When future historians review the Presidential record of George W. Bush, his push for across the board tax cuts will be well received and praised for spurring substantial economic growth during most of his two terms. However, it appears the Bush Tax Cuts, which are set to expire at the end of this year, might be extended by the Democratic controlled Congress.
Yes, you did read that right. Several Democratic Senators and Congressmen are calling on both Houses of Congress to once again extend the Bush Tax Cuts, and their position received a major endorsement this morning - from Federal Reserve Chairman Ben Bernanke. It seems some are starting to get it.

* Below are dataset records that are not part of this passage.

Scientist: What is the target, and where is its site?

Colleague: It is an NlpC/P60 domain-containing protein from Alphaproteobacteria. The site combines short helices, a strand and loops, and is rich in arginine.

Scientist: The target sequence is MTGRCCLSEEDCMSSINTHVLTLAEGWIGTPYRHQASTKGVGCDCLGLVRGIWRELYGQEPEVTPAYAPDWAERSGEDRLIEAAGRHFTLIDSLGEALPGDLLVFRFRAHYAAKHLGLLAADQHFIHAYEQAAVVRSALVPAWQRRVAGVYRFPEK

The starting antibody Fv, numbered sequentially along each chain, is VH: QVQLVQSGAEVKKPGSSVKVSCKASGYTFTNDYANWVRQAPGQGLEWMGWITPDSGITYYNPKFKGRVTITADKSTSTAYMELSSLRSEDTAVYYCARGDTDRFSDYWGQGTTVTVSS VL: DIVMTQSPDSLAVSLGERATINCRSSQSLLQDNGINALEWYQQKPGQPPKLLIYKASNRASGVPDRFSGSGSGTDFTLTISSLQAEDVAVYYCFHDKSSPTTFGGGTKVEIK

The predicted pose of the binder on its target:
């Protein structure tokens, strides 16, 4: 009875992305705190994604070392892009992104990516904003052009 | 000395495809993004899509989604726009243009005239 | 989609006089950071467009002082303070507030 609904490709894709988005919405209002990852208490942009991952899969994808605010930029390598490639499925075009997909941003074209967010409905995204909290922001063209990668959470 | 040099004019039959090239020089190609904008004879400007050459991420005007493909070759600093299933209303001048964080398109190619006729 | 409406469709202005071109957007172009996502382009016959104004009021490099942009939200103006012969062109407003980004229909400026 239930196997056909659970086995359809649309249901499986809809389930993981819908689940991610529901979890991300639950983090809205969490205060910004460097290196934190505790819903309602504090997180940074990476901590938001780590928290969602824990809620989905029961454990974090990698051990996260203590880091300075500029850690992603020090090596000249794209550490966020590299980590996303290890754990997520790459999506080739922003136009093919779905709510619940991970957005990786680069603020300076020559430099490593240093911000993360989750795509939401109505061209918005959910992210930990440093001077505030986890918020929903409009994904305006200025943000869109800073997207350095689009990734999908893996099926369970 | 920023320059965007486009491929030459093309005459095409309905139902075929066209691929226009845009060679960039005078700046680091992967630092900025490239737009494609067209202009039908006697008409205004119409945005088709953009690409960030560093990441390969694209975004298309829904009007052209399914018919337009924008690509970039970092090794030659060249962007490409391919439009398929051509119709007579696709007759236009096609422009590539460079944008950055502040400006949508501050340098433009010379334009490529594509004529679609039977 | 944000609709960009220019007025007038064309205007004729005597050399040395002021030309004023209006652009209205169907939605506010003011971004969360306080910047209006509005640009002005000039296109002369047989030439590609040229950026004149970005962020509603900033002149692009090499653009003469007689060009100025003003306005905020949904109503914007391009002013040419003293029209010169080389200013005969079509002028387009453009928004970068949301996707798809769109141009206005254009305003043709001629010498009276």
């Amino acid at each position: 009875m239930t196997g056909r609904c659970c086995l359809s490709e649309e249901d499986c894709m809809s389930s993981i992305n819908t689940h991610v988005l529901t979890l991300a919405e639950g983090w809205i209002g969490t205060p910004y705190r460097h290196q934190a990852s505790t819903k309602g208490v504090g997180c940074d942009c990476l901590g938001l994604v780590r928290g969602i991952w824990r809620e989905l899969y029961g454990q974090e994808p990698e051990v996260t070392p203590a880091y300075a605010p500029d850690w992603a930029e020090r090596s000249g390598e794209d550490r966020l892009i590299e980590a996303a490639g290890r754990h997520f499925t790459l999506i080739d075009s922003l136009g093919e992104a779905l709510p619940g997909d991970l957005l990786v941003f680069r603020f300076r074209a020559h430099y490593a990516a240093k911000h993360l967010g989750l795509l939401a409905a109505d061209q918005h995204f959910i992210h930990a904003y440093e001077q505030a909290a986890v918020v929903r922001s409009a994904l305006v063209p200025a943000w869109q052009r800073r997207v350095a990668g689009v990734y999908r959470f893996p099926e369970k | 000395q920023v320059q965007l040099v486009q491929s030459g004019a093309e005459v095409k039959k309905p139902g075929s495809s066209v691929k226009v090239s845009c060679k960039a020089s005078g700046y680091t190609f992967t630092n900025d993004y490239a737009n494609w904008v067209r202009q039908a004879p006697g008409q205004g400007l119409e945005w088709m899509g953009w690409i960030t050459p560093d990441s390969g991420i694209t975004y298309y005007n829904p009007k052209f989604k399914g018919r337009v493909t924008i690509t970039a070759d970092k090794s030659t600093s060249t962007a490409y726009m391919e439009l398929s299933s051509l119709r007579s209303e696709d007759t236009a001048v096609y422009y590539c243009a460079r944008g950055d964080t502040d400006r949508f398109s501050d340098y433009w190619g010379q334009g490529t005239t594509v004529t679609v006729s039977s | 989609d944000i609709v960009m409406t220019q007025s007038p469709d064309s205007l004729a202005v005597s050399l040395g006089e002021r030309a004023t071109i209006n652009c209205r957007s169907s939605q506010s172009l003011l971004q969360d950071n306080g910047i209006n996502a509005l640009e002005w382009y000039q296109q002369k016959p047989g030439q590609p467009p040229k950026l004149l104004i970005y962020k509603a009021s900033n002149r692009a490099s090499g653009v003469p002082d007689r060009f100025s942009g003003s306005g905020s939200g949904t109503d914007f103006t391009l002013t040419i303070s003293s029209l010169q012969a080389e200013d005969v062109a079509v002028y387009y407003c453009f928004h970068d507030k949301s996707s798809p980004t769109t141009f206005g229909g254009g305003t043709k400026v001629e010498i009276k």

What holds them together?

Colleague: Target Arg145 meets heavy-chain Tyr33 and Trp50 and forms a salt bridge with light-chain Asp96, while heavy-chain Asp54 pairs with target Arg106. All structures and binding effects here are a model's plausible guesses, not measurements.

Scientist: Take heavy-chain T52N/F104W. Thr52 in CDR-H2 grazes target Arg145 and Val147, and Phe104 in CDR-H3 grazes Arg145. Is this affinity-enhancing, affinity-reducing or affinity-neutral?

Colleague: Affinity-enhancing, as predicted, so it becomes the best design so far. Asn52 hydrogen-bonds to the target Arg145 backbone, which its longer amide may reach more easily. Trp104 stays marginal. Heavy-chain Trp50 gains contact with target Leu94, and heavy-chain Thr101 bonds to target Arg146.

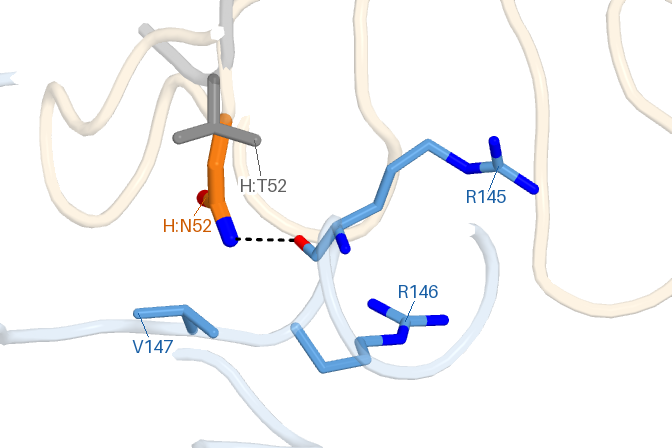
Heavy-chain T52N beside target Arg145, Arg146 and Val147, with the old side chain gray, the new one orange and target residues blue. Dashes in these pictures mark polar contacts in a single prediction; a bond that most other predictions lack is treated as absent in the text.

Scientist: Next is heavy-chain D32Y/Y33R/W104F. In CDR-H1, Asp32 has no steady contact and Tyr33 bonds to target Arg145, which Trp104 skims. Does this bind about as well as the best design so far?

It's true that the Bush Tax Cuts would have one hell of a legislative hill to climb, but that isn't unusual for these Tax Cuts, which barely passed the Senate back in 2003, even though Republicans had a slight majority (3 Republicans voted no, 2 Democrats voted yes, and Cheney broke the 50-50 tie).

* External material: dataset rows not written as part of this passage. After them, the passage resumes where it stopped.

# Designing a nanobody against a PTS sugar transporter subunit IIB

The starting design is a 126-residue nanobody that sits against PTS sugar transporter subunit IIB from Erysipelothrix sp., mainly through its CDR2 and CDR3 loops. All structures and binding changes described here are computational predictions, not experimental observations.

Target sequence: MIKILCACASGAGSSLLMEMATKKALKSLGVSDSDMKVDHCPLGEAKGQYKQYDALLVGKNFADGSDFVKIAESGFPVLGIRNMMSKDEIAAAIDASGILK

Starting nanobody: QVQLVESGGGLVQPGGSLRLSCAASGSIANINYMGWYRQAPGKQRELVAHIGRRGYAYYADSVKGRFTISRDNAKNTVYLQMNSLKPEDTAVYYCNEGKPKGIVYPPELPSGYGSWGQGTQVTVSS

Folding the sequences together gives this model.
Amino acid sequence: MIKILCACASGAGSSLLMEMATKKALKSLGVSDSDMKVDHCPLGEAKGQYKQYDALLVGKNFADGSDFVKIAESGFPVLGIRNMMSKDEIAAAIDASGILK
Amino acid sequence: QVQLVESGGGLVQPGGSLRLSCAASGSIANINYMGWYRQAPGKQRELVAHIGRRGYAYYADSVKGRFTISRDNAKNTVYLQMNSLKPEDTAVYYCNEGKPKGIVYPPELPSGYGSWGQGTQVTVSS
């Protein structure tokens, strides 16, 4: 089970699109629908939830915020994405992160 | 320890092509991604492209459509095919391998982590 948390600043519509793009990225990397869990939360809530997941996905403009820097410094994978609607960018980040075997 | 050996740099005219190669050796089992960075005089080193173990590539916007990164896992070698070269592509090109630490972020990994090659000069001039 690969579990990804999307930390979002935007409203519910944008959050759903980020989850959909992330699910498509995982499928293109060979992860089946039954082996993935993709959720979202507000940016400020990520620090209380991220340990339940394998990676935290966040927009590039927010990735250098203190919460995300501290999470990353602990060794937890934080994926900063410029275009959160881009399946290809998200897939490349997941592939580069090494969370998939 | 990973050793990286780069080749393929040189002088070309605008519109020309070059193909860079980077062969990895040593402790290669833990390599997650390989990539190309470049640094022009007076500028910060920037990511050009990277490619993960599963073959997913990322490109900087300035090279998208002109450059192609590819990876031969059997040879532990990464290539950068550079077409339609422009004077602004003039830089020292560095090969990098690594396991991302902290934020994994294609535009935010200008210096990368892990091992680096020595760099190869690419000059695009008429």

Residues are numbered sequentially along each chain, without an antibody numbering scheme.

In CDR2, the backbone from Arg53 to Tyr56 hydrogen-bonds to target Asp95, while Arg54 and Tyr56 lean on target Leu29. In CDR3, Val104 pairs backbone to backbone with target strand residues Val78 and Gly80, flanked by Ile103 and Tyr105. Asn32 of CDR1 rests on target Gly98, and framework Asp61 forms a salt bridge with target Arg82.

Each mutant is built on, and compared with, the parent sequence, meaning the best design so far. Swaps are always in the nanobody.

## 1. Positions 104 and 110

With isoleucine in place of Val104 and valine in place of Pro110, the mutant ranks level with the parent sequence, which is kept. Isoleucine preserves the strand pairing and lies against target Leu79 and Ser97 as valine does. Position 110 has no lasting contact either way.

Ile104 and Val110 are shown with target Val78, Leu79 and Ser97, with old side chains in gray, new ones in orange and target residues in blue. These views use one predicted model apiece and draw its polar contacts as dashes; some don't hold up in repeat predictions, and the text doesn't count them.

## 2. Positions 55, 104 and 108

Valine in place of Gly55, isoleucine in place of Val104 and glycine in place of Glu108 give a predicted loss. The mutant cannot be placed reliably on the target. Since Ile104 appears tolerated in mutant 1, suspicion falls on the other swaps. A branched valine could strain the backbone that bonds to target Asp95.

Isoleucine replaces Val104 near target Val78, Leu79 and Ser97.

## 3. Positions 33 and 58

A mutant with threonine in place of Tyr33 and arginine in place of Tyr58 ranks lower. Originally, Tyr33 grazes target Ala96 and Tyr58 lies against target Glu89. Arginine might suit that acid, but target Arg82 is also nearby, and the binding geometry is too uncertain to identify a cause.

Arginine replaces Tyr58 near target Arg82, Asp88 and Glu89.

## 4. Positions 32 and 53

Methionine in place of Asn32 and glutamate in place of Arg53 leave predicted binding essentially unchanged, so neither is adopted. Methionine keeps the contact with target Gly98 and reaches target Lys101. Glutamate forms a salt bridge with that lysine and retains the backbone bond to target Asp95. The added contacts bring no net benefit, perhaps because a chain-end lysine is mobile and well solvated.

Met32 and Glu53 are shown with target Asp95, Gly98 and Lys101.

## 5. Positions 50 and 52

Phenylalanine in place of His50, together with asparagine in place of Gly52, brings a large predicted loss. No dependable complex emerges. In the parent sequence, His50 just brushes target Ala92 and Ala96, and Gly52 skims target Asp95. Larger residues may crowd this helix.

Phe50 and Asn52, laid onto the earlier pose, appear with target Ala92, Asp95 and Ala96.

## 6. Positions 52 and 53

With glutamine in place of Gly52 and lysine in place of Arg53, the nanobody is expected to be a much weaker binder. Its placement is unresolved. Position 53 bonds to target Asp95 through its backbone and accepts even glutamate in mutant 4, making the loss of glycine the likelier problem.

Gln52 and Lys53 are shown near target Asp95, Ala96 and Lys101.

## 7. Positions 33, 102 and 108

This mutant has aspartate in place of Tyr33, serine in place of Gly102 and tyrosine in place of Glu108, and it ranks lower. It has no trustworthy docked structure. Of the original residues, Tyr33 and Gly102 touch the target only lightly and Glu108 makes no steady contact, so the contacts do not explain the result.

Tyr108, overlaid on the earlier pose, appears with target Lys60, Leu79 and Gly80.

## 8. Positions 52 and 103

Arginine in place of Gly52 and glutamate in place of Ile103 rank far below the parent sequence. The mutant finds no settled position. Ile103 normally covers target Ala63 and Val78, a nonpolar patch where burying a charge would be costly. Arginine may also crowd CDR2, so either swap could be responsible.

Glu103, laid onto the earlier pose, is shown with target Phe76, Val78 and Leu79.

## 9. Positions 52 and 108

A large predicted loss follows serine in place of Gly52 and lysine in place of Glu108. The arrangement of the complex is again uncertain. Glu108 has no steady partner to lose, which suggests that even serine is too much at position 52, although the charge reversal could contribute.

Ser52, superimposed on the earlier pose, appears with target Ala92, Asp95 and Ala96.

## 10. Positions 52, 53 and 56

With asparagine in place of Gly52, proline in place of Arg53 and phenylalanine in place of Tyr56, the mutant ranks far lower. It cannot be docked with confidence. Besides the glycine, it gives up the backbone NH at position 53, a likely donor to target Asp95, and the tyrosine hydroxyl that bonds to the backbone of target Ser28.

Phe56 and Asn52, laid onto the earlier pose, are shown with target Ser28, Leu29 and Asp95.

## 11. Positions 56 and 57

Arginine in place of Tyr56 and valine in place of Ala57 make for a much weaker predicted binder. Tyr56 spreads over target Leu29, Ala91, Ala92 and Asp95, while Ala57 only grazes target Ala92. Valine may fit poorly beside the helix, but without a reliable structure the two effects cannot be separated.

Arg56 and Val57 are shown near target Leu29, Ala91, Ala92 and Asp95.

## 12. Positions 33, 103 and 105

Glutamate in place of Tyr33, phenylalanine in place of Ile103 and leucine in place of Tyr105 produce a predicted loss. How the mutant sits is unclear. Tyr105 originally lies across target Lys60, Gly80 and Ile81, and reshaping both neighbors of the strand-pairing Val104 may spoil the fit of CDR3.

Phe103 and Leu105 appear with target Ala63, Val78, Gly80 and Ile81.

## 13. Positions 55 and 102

Could the Tax Cuts be extended? Probably not. Here's why:
1. Speaker Pelosi opposes them, and unless their added onto some other piece of legislation via an amendment (which would require the support of 50% plus 1 of the House), nothing will happen in the House, unless her hand is forced.
2. 44 Senators support them now, but we would need 51 Senator's at the least if the vote does come, which I see as near impossible.
3. President Obama has to sign off on them. And unless he is visited by the ghost of Reagan, and the actual presence of Bush bashing him over the head, I suspect he would wield his Presidential veto power.
If the Bush Tax Cuts are extended, it's possible the Great Recession will not be as horrific as we previously thought, but that's a big if, because the Tax Cuts actually have to be extended, which will probably never happen, even though the list of Democrats supporting them increases each and every day.